Exercise objective: All of the data is to be copied without a single change.

Given data:
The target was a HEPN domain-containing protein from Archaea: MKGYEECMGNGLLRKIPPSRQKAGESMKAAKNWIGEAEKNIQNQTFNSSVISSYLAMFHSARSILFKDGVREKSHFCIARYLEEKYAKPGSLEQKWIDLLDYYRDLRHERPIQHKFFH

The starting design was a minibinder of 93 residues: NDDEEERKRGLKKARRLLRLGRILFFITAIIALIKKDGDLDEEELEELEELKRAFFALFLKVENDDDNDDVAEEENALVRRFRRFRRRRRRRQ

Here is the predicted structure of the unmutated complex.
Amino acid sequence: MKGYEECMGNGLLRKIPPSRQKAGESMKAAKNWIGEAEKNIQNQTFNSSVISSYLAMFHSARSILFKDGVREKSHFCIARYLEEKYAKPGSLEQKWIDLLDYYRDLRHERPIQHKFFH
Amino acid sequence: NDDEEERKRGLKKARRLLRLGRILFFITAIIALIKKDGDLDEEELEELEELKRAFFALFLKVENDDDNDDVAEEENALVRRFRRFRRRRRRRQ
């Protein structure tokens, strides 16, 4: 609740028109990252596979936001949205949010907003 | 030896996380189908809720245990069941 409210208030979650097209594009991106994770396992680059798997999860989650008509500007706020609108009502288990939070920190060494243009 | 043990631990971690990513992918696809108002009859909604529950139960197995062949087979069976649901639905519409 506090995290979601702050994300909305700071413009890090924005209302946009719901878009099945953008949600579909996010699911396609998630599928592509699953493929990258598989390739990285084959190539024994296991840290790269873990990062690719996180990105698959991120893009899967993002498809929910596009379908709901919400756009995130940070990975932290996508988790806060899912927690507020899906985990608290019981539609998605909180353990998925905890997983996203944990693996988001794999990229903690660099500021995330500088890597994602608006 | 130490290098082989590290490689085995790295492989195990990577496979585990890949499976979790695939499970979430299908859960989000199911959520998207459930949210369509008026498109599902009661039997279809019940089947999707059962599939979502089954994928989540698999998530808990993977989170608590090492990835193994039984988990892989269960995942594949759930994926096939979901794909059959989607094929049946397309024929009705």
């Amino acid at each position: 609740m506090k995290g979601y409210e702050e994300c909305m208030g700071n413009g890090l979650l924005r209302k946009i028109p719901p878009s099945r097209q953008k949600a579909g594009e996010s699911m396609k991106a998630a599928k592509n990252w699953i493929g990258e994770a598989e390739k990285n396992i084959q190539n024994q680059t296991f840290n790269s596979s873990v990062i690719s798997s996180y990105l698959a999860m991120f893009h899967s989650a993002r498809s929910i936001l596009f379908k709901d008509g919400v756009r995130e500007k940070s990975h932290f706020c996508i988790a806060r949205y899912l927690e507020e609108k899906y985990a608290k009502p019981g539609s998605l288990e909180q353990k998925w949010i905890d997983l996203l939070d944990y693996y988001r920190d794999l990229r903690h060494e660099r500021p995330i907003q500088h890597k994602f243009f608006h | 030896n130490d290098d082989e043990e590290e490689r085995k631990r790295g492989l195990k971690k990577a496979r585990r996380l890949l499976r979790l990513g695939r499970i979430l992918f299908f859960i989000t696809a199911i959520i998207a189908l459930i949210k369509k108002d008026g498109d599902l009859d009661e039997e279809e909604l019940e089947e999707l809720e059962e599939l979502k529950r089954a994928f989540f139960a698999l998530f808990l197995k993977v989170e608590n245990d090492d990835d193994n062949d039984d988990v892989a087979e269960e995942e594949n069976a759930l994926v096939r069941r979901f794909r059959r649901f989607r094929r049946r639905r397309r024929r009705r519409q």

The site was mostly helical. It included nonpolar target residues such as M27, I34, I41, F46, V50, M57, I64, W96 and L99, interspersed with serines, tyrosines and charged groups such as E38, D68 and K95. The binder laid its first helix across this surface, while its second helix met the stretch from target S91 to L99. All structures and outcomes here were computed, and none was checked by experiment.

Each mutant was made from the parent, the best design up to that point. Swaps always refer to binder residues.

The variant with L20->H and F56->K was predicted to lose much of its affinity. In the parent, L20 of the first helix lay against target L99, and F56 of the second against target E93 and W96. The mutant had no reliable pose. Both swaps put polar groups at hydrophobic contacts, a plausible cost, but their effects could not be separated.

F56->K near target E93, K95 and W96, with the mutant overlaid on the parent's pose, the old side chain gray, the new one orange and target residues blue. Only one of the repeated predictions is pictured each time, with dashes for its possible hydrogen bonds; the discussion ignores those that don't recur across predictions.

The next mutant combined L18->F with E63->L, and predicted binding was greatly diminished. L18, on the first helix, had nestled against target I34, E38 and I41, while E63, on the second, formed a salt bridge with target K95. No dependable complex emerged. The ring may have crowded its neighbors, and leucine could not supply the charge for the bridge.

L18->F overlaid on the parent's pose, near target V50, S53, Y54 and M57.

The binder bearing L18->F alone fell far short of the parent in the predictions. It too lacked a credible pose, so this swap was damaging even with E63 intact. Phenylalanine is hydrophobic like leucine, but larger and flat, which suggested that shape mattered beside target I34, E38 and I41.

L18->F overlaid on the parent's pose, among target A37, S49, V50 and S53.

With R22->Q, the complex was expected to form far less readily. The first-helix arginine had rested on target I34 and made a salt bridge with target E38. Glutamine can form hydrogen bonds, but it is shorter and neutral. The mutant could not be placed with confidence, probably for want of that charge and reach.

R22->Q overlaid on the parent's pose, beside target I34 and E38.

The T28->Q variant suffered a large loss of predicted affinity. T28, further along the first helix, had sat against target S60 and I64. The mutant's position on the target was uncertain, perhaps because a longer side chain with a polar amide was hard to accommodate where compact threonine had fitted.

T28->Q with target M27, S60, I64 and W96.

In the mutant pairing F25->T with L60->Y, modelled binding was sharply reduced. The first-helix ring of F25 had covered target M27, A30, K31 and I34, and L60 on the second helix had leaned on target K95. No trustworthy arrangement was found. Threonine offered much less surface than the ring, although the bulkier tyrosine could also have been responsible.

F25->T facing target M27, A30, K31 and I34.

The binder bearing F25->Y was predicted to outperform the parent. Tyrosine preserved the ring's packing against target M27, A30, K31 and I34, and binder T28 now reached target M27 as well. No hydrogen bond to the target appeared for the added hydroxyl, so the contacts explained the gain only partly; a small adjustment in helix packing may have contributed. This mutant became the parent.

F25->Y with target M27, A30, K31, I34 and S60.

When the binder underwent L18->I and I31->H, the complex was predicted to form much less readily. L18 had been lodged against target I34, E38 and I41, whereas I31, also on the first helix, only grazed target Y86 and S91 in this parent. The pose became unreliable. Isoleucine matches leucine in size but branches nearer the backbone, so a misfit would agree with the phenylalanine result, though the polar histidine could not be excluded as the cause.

Worked solution:
The target was a HEPN domain-containing protein from Archaea: MKGYEECMGNGLLRKIPPSRQKAGESMKAAKNWIGEAEKNIQNQTFNSSVISSYLAMFHSARSILFKDGVREKSHFCIARYLEEKYAKPGSLEQKWIDLLDYYRDLRHERPIQHKFFH

The starting design was a minibinder of 93 residues: NDDEEERKRGLKKARRLLRLGRILFFITAIIALIKKDGDLDEEELEELEELKRAFFALFLKVENDDDNDDVAEEENALVRRFRRFRRRRRRRQ

Here is the predicted structure of the unmutated complex.
Amino acid sequence: MKGYEECMGNGLLRKIPPSRQKAGESMKAAKNWIGEAEKNIQNQTFNSSVISSYLAMFHSARSILFKDGVREKSHFCIARYLEEKYAKPGSLEQKWIDLLDYYRDLRHERPIQHKFFH
Amino acid sequence: NDDEEERKRGLKKARRLLRLGRILFFITAIIALIKKDGDLDEEELEELEELKRAFFALFLKVENDDDNDDVAEEENALVRRFRRFRRRRRRRQ
């Protein structure tokens, strides 16, 4: 609740028109990252596979936001949205949010907003 | 030896996380189908809720245990069941 409210208030979650097209594009991106994770396992680059798997999860989650008509500007706020609108009502288990939070920190060494243009 | 043990631990971690990513992918696809108002009859909604529950139960197995062949087979069976649901639905519409 506090995290979601702050994300909305700071413009890090924005209302946009719901878009099945953008949600579909996010699911396609998630599928592509699953493929990258598989390739990285084959190539024994296991840290790269873990990062690719996180990105698959991120893009899967993002498809929910596009379908709901919400756009995130940070990975932290996508988790806060899912927690507020899906985990608290019981539609998605909180353990998925905890997983996203944990693996988001794999990229903690660099500021995330500088890597994602608006 | 130490290098082989590290490689085995790295492989195990990577496979585990890949499976979790695939499970979430299908859960989000199911959520998207459930949210369509008026498109599902009661039997279809019940089947999707059962599939979502089954994928989540698999998530808990993977989170608590090492990835193994039984988990892989269960995942594949759930994926096939979901794909059959989607094929049946397309024929009705």
């Amino acid at each position: 609740m506090k995290g979601y409210e702050e994300c909305m208030g700071n413009g890090l979650l924005r209302k946009i028109p719901p878009s099945r097209q953008k949600a579909g594009e996010s699911m396609k991106a998630a599928k592509n990252w699953i493929g990258e994770a598989e390739k990285n396992i084959q190539n024994q680059t296991f840290n790269s596979s873990v990062i690719s798997s996180y990105l698959a999860m991120f893009h899967s989650a993002r498809s929910i936001l596009f379908k709901d008509g919400v756009r995130e500007k940070s990975h932290f706020c996508i988790a806060r949205y899912l927690e507020e609108k899906y985990a608290k009502p019981g539609s998605l288990e909180q353990k998925w949010i905890d997983l996203l939070d944990y693996y988001r920190d794999l990229r903690h060494e660099r500021p995330i907003q500088h890597k994602f243009f608006h | 030896n130490d290098d082989e043990e590290e490689r085995k631990r790295g492989l195990k971690k990577a496979r585990r996380l890949l499976r979790l990513g695939r499970i979430l992918f299908f859960i989000t696809a199911i959520i998207a189908l459930i949210k369509k108002d008026g498109d599902l009859d009661e039997e279809e909604l019940e089947e999707l809720e059962e599939l979502k529950r089954a994928f989540f139960a698999l998530f808990l197995k993977v989170e608590n245990d090492d990835d193994n062949d039984d988990v892989a087979e269960e995942e594949n069976a759930l994926v096939r069941r979901f794909r059959r649901f989607r094929r049946r639905r397309r024929r009705r519409q």

The site was mostly helical. It included nonpolar target residues such as M27, I34, I41, F46, V50, M57, I64, W96 and L99, interspersed with serines, tyrosines and charged groups such as E38, D68 and K95. The binder laid its first helix across this surface, while its second helix met the stretch from target S91 to L99. All structures and outcomes here were computed, and none was checked by experiment.

Each mutant was made from the parent, the best design up to that point. Swaps always refer to binder residues.

The variant with L20->H and F56->K was predicted to lose much of its affinity. In the parent, L20 of the first helix lay against target L99, and F56 of the second against target E93 and W96. The mutant had no reliable pose. Both swaps put polar groups at hydrophobic contacts, a plausible cost, but their effects could not be separated.

F56->K near target E93, K95 and W96, with the mutant overlaid on the parent's pose, the old side chain gray, the new one orange and target residues blue. Only one of the repeated predictions is pictured each time, with dashes for its possible hydrogen bonds; the discussion ignores those that don't recur across predictions.

The next mutant combined L18->F with E63->L, and predicted binding was greatly diminished. L18, on the first helix, had nestled against target I34, E38 and I41, while E63, on the second, formed a salt bridge with target K95. No dependable complex emerged. The ring may have crowded its neighbors, and leucine could not supply the charge for the bridge.

L18->F overlaid on the parent's pose, near target V50, S53, Y54 and M57.

The binder bearing L18->F alone fell far short of the parent in the predictions. It too lacked a credible pose, so this swap was damaging even with E63 intact. Phenylalanine is hydrophobic like leucine, but larger and flat, which suggested that shape mattered beside target I34, E38 and I41.

L18->F overlaid on the parent's pose, among target A37, S49, V50 and S53.

With R22->Q, the complex was expected to form far less readily. The first-helix arginine had rested on target I34 and made a salt bridge with target E38. Glutamine can form hydrogen bonds, but it is shorter and neutral. The mutant could not be placed with confidence, probably for want of that charge and reach.

R22->Q overlaid on the parent's pose, beside target I34 and E38.

The T28->Q variant suffered a large loss of predicted affinity. T28, further along the first helix, had sat against target S60 and I64. The mutant's position on the target was uncertain, perhaps because a longer side chain with a polar amide was hard to accommodate where compact threonine had fitted.

T28->Q with target M27, S60, I64 and W96.

In the mutant pairing F25->T with L60->Y, modelled binding was sharply reduced. The first-helix ring of F25 had covered target M27, A30, K31 and I34, and L60 on the second helix had leaned on target K95. No trustworthy arrangement was found. Threonine offered much less surface than the ring, although the bulkier tyrosine could also have been responsible.

F25->T facing target M27, A30, K31 and I34.

The binder bearing F25->Y was predicted to outperform the parent. Tyrosine preserved the ring's packing against target M27, A30, K31 and I34, and binder T28 now reached target M27 as well. No hydrogen bond to the target appeared for the added hydroxyl, so the contacts explained the gain only partly; a small adjustment in helix packing may have contributed. This mutant became the parent.

F25->Y with target M27, A30, K31, I34 and S60.

When the binder underwent L18->I and I31->H, the complex was predicted to form much less readily. L18 had been lodged against target I34, E38 and I41, whereas I31, also on the first helix, only grazed target Y86 and S91 in this parent. The pose became unreliable. Isoleucine matches leucine in size but branches nearer the backbone, so a misfit would agree with the phenylalanine result, though the polar histidine could not be excluded as the cause.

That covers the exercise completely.